Depremin istihdam üzerindeki etkisini en aza indirmek amacıyla başlatılan kısa çalışma ödeneğini 3 ay vadeli olarak uzatıyoruz. Daha önce 110 bin çalışanımızın faydalandığı ödenekten 115 bin kişinin faydalanmasını sağlayacağız. Toplum Yararına Programlarımızı açma hazırlıklarımız şok bölgemiz başta olmak üzere ülkemizin dört bir yanında devam ediyor.”
Hesaplamalara göre 6 Şubat depremlerinin Türkiye’ye maliyetinin 104 milyar doları aştığını belirten Erdoğan, depreme bağlı harcamaların sadece bu yıl 762 milyar lirayı bulması beklendiğini söyledi.

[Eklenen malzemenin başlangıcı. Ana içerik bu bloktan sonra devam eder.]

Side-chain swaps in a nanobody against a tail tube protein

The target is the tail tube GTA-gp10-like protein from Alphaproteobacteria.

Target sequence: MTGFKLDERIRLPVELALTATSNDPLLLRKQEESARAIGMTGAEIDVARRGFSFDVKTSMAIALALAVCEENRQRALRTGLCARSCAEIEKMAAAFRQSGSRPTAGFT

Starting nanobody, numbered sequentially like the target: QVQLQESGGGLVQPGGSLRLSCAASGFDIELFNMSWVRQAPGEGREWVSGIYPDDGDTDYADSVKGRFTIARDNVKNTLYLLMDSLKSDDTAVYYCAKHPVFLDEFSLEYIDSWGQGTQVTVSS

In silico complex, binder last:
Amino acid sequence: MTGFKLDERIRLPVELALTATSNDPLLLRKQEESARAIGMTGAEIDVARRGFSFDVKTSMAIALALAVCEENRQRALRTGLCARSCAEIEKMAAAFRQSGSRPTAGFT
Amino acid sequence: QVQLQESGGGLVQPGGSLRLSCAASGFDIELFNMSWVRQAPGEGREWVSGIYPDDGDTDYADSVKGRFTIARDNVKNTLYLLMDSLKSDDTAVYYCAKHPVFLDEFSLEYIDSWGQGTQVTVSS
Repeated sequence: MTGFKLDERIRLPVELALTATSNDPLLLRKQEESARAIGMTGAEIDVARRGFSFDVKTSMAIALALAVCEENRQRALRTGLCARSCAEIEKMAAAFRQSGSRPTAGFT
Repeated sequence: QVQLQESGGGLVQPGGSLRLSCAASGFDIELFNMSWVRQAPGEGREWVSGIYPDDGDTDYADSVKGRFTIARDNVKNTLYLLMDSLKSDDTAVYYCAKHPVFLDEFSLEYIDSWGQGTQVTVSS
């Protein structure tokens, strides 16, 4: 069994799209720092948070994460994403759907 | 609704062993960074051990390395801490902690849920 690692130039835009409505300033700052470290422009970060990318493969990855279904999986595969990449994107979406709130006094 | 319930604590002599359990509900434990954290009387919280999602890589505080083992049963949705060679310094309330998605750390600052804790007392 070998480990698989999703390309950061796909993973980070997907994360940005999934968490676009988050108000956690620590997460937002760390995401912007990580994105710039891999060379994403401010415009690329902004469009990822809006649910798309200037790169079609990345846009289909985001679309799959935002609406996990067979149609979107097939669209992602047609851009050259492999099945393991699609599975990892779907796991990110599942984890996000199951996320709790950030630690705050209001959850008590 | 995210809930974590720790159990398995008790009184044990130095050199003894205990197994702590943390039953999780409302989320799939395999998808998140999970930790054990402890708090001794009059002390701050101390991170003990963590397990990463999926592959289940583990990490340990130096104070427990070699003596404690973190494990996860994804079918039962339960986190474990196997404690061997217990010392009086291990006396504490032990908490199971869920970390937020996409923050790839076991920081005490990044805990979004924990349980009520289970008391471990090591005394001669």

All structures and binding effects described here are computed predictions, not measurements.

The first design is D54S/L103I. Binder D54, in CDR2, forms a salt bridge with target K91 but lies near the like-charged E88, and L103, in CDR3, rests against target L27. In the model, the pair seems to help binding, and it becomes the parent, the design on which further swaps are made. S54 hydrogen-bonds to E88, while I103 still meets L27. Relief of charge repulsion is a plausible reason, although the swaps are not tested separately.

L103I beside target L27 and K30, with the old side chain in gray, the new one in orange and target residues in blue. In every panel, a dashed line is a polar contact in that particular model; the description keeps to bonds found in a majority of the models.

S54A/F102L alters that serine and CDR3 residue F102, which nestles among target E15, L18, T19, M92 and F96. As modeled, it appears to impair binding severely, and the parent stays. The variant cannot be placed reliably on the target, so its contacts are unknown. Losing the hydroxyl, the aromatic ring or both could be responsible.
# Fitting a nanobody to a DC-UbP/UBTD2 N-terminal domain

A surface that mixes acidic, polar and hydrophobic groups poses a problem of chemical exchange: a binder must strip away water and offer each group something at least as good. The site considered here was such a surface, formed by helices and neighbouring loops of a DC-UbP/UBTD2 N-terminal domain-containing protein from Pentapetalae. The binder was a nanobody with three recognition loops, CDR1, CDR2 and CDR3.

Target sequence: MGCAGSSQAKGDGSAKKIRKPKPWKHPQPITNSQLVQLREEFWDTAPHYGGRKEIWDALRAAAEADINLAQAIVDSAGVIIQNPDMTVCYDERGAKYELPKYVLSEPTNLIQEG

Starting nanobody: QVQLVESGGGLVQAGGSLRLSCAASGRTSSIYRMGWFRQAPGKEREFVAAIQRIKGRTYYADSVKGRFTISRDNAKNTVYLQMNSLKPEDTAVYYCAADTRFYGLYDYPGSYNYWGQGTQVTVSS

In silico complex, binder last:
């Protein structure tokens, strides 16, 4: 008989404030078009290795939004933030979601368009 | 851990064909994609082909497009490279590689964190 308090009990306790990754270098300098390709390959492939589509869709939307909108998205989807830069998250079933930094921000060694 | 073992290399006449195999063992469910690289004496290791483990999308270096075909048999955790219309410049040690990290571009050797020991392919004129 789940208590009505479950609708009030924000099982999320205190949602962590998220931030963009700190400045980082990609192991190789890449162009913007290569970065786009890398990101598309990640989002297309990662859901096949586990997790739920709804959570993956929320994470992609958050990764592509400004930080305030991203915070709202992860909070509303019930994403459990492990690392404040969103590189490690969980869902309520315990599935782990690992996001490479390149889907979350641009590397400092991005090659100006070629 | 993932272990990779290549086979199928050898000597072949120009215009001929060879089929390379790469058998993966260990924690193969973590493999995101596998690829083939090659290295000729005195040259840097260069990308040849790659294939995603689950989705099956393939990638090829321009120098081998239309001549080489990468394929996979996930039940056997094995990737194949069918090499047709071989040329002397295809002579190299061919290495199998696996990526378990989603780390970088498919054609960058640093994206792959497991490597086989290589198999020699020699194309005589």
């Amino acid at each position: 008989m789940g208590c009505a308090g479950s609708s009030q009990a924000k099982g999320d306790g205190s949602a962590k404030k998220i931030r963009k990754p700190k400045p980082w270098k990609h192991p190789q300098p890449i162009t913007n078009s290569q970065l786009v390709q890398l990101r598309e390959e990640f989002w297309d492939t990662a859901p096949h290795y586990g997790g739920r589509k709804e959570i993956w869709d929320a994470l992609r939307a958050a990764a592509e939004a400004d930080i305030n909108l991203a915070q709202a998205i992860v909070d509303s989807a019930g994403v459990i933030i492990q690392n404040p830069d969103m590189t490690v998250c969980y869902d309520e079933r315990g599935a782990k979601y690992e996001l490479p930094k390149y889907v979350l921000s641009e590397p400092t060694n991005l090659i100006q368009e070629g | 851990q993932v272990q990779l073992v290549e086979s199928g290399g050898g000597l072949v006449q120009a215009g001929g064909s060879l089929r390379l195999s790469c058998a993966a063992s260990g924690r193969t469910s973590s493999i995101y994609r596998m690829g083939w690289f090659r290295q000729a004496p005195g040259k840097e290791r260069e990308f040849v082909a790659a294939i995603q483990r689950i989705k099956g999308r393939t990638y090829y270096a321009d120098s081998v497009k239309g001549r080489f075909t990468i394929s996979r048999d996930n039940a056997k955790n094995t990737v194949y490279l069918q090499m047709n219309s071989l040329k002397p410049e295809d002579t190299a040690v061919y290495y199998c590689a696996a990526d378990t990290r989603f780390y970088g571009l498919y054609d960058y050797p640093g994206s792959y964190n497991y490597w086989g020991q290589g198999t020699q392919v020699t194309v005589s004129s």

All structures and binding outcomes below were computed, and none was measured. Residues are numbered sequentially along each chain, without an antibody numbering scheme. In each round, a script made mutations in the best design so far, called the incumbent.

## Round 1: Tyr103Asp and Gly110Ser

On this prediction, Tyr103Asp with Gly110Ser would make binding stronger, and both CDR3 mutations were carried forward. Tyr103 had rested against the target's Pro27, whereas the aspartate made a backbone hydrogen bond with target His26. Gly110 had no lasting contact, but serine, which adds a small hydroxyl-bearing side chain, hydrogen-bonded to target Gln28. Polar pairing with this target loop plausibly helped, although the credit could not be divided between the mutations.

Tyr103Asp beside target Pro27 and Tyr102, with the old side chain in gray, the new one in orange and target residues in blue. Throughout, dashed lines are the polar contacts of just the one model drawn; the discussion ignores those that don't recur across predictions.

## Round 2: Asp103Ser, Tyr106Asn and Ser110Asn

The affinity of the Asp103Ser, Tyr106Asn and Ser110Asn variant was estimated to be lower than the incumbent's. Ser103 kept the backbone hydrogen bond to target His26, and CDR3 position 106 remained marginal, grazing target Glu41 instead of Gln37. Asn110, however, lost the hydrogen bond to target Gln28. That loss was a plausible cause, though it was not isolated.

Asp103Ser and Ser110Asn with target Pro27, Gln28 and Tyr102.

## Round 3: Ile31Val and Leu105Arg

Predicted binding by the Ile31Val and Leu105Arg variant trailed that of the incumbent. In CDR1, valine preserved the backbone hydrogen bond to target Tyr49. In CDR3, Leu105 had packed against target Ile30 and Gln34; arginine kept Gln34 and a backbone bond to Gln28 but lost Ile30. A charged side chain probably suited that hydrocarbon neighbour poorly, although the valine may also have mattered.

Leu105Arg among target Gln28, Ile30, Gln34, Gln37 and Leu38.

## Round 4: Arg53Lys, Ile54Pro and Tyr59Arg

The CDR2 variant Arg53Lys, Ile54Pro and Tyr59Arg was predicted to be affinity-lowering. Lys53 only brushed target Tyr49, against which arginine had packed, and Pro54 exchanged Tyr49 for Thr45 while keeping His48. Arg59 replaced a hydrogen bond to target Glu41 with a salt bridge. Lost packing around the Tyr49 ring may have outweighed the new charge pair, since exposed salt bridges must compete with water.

Cumhurbaşkanı Erdoğan, “Bu rakam, ne kadar büyük olursa olsun hiçbir ekonominin kaldıramayacağı bir yük. Üstelik 2013’ten bu yana yaşadığımız her olayın bir boyutunu oluşturan ekonomik saldırıların etkilerinin halen devam ettiği bir dönemde bu maliyetle karşılaştık.” söz konusu.
“Türkiye’yi büyütme hedefimizden en ufak bir gerileme yok”
Cumhurbaşkanı Erdoğan, “Tüketmeyin”, “Yatırım yapmayın”, “Türkiye’ye gelmeyin” kampanyalarıyla içeriden birilerinin ekonomiyi çökertme çağrısı yaptığı günler olduğunu belirtti.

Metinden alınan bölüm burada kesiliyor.